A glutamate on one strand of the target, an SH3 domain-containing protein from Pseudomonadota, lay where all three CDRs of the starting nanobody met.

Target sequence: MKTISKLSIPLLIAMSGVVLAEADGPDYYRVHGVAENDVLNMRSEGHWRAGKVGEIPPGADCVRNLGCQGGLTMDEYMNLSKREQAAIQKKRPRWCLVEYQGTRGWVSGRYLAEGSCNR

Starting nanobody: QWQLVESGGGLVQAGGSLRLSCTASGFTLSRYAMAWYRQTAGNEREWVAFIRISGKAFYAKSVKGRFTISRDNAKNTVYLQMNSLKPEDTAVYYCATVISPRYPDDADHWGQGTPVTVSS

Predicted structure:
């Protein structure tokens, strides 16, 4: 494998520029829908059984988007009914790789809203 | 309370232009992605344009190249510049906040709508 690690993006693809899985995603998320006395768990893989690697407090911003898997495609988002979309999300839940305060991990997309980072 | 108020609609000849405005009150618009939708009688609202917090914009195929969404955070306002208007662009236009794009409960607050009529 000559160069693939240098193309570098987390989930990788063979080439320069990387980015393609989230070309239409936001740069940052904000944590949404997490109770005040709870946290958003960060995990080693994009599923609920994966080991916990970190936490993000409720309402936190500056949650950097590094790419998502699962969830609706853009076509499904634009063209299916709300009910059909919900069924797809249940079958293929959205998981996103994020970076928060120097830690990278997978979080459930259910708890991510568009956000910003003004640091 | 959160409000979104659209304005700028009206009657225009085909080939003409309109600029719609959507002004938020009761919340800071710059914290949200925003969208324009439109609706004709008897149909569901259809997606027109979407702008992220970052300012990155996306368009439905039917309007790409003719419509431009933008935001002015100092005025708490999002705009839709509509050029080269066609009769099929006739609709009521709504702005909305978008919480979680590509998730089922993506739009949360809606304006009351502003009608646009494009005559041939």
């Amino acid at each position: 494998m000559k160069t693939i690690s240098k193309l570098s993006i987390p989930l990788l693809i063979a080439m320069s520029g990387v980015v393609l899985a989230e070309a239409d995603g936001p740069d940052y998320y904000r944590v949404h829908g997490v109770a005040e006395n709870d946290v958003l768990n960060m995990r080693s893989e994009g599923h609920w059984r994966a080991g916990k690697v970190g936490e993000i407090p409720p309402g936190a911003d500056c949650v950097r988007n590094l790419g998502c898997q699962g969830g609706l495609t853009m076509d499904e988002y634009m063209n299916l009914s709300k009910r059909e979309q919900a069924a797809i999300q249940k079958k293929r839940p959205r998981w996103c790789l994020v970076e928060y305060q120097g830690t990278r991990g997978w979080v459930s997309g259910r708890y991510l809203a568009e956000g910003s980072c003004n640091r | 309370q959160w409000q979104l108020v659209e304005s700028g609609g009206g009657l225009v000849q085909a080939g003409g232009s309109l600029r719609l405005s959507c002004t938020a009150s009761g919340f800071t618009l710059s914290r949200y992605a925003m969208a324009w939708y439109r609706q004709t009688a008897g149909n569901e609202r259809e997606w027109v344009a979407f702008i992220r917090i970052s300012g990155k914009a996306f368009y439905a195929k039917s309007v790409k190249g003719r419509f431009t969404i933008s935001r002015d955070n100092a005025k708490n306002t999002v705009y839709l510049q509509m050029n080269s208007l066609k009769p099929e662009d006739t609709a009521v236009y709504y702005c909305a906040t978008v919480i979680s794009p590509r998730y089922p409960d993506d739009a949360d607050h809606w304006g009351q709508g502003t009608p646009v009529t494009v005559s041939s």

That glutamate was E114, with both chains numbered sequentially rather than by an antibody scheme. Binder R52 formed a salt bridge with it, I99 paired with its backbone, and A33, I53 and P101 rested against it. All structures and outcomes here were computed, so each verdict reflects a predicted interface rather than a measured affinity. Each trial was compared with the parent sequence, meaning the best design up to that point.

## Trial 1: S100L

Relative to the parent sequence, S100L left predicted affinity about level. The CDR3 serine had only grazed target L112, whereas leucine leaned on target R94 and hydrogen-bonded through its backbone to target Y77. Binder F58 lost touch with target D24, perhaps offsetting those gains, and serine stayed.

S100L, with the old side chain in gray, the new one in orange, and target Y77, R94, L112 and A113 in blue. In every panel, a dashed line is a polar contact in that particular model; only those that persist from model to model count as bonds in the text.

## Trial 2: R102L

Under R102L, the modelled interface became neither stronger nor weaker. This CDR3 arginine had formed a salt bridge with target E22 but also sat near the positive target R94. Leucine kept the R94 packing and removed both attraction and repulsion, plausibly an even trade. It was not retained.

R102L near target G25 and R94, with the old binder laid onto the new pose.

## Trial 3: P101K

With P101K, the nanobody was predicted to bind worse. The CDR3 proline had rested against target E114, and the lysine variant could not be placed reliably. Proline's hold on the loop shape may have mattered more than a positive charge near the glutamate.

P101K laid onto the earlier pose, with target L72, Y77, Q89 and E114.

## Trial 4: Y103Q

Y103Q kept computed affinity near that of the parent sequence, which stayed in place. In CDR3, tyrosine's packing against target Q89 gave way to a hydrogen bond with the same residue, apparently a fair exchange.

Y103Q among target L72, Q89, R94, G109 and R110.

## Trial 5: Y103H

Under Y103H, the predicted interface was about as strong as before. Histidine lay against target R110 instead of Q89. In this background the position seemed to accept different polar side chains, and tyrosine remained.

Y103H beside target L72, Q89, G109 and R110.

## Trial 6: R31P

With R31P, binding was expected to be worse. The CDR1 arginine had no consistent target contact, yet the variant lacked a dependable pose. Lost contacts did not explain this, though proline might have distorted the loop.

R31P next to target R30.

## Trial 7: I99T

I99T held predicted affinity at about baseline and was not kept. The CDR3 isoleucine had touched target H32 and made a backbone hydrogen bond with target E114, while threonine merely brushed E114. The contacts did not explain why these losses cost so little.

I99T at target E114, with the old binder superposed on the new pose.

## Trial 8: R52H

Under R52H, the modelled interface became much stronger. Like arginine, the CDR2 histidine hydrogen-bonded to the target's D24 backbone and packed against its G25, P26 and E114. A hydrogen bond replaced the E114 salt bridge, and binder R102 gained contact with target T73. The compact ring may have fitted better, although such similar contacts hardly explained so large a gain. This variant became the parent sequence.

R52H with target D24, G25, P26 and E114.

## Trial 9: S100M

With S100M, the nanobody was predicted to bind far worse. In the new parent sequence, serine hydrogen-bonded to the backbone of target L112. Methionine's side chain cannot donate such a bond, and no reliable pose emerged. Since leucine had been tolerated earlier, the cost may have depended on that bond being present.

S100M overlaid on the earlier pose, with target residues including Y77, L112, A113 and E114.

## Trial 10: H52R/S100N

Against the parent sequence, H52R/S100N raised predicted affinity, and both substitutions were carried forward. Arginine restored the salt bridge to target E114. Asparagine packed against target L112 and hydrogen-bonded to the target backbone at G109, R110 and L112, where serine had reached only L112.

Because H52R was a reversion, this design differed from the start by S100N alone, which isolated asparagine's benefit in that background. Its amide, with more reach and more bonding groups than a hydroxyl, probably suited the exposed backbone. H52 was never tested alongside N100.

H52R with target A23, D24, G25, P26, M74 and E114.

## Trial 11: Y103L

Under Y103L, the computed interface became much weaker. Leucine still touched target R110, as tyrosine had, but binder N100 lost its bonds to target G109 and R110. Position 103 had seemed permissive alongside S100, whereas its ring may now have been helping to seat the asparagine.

## Instructions for the task
Repeat the entries above verbatim.

## Your solution
A glutamate on one strand of the target, an SH3 domain-containing protein from Pseudomonadota, lay where all three CDRs of the starting nanobody met.

Target sequence: MKTISKLSIPLLIAMSGVVLAEADGPDYYRVHGVAENDVLNMRSEGHWRAGKVGEIPPGADCVRNLGCQGGLTMDEYMNLSKREQAAIQKKRPRWCLVEYQGTRGWVSGRYLAEGSCNR

Starting nanobody: QWQLVESGGGLVQAGGSLRLSCTASGFTLSRYAMAWYRQTAGNEREWVAFIRISGKAFYAKSVKGRFTISRDNAKNTVYLQMNSLKPEDTAVYYCATVISPRYPDDADHWGQGTPVTVSS

Predicted structure:
């Protein structure tokens, strides 16, 4: 494998520029829908059984988007009914790789809203 | 309370232009992605344009190249510049906040709508 690690993006693809899985995603998320006395768990893989690697407090911003898997495609988002979309999300839940305060991990997309980072 | 108020609609000849405005009150618009939708009688609202917090914009195929969404955070306002208007662009236009794009409960607050009529 000559160069693939240098193309570098987390989930990788063979080439320069990387980015393609989230070309239409936001740069940052904000944590949404997490109770005040709870946290958003960060995990080693994009599923609920994966080991916990970190936490993000409720309402936190500056949650950097590094790419998502699962969830609706853009076509499904634009063209299916709300009910059909919900069924797809249940079958293929959205998981996103994020970076928060120097830690990278997978979080459930259910708890991510568009956000910003003004640091 | 959160409000979104659209304005700028009206009657225009085909080939003409309109600029719609959507002004938020009761919340800071710059914290949200925003969208324009439109609706004709008897149909569901259809997606027109979407702008992220970052300012990155996306368009439905039917309007790409003719419509431009933008935001002015100092005025708490999002705009839709509509050029080269066609009769099929006739609709009521709504702005909305978008919480979680590509998730089922993506739009949360809606304006009351502003009608646009494009005559041939």
């Amino acid at each position: 494998m000559k160069t693939i690690s240098k193309l570098s993006i987390p989930l990788l693809i063979a080439m320069s520029g990387v980015v393609l899985a989230e070309a239409d995603g936001p740069d940052y998320y904000r944590v949404h829908g997490v109770a005040e006395n709870d946290v958003l768990n960060m995990r080693s893989e994009g599923h609920w059984r994966a080991g916990k690697v970190g936490e993000i407090p409720p309402g936190a911003d500056c949650v950097r988007n590094l790419g998502c898997q699962g969830g609706l495609t853009m076509d499904e988002y634009m063209n299916l009914s709300k009910r059909e979309q919900a069924a797809i999300q249940k079958k293929r839940p959205r998981w996103c790789l994020v970076e928060y305060q120097g830690t990278r991990g997978w979080v459930s997309g259910r708890y991510l809203a568009e956000g910003s980072c003004n640091r | 309370q959160w409000q979104l108020v659209e304005s700028g609609g009206g009657l225009v000849q085909a080939g003409g232009s309109l600029r719609l405005s959507c002004t938020a009150s009761g919340f800071t618009l710059s914290r949200y992605a925003m969208a324009w939708y439109r609706q004709t009688a008897g149909n569901e609202r259809e997606w027109v344009a979407f702008i992220r917090i970052s300012g990155k914009a996306f368009y439905a195929k039917s309007v790409k190249g003719r419509f431009t969404i933008s935001r002015d955070n100092a005025k708490n306002t999002v705009y839709l510049q509509m050029n080269s208007l066609k009769p099929e662009d006739t609709a009521v236009y709504y702005c909305a906040t978008v919480i979680s794009p590509r998730y089922p409960d993506d739009a949360d607050h809606w304006g009351q709508g502003t009608p646009v009529t494009v005559s041939s």

That glutamate was E114, with both chains numbered sequentially rather than by an antibody scheme. Binder R52 formed a salt bridge with it, I99 paired with its backbone, and A33, I53 and P101 rested against it. All structures and outcomes here were computed, so each verdict reflects a predicted interface rather than a measured affinity. Each trial was compared with the parent sequence, meaning the best design up to that point.

## Trial 1: S100L

Relative to the parent sequence, S100L left predicted affinity about level. The CDR3 serine had only grazed target L112, whereas leucine leaned on target R94 and hydrogen-bonded through its backbone to target Y77. Binder F58 lost touch with target D24, perhaps offsetting those gains, and serine stayed.

S100L, with the old side chain in gray, the new one in orange, and target Y77, R94, L112 and A113 in blue. In every panel, a dashed line is a polar contact in that particular model; only those that persist from model to model count as bonds in the text.

## Trial 2: R102L

Under R102L, the modelled interface became neither stronger nor weaker. This CDR3 arginine had formed a salt bridge with target E22 but also sat near the positive target R94. Leucine kept the R94 packing and removed both attraction and repulsion, plausibly an even trade. It was not retained.

R102L near target G25 and R94, with the old binder laid onto the new pose.

## Trial 3: P101K

With P101K, the nanobody was predicted to bind worse. The CDR3 proline had rested against target E114, and the lysine variant could not be placed reliably. Proline's hold on the loop shape may have mattered more than a positive charge near the glutamate.

P101K laid onto the earlier pose, with target L72, Y77, Q89 and E114.

## Trial 4: Y103Q

Y103Q kept computed affinity near that of the parent sequence, which stayed in place. In CDR3, tyrosine's packing against target Q89 gave way to a hydrogen bond with the same residue, apparently a fair exchange.

Y103Q among target L72, Q89, R94, G109 and R110.

## Trial 5: Y103H

Under Y103H, the predicted interface was about as strong as before. Histidine lay against target R110 instead of Q89. In this background the position seemed to accept different polar side chains, and tyrosine remained.

Y103H beside target L72, Q89, G109 and R110.

## Trial 6: R31P

With R31P, binding was expected to be worse. The CDR1 arginine had no consistent target contact, yet the variant lacked a dependable pose. Lost contacts did not explain this, though proline might have distorted the loop.

R31P next to target R30.

## Trial 7: I99T

I99T held predicted affinity at about baseline and was not kept. The CDR3 isoleucine had touched target H32 and made a backbone hydrogen bond with target E114, while threonine merely brushed E114. The contacts did not explain why these losses cost so little.

I99T at target E114, with the old binder superposed on the new pose.

## Trial 8: R52H

Under R52H, the modelled interface became much stronger. Like arginine, the CDR2 histidine hydrogen-bonded to the target's D24 backbone and packed against its G25, P26 and E114. A hydrogen bond replaced the E114 salt bridge, and binder R102 gained contact with target T73. The compact ring may have fitted better, although such similar contacts hardly explained so large a gain. This variant became the parent sequence.

R52H with target D24, G25, P26 and E114.

## Trial 9: S100M

With S100M, the nanobody was predicted to bind far worse. In the new parent sequence, serine hydrogen-bonded to the backbone of target L112. Methionine's side chain cannot donate such a bond, and no reliable pose emerged. Since leucine had been tolerated earlier, the cost may have depended on that bond being present.

S100M overlaid on the earlier pose, with target residues including Y77, L112, A113 and E114.

## Trial 10: H52R/S100N

Against the parent sequence, H52R/S100N raised predicted affinity, and both substitutions were carried forward. Arginine restored the salt bridge to target E114. Asparagine packed against target L112 and hydrogen-bonded to the target backbone at G109, R110 and L112, where serine had reached only L112.

Because H52R was a reversion, this design differed from the start by S100N alone, which isolated asparagine's benefit in that background. Its amide, with more reach and more bonding groups than a hydroxyl, probably suited the exposed backbone. H52 was never tested alongside N100.

H52R with target A23, D24, G25, P26, M74 and E114.

## Trial 11: Y103L

Under Y103L, the computed interface became much weaker. Leucine still touched target R110, as tyrosine had, but binder N100 lost its bonds to target G109 and R110. Position 103 had seemed permissive alongside S100, whereas its ring may now have been helping to seat the asparagine.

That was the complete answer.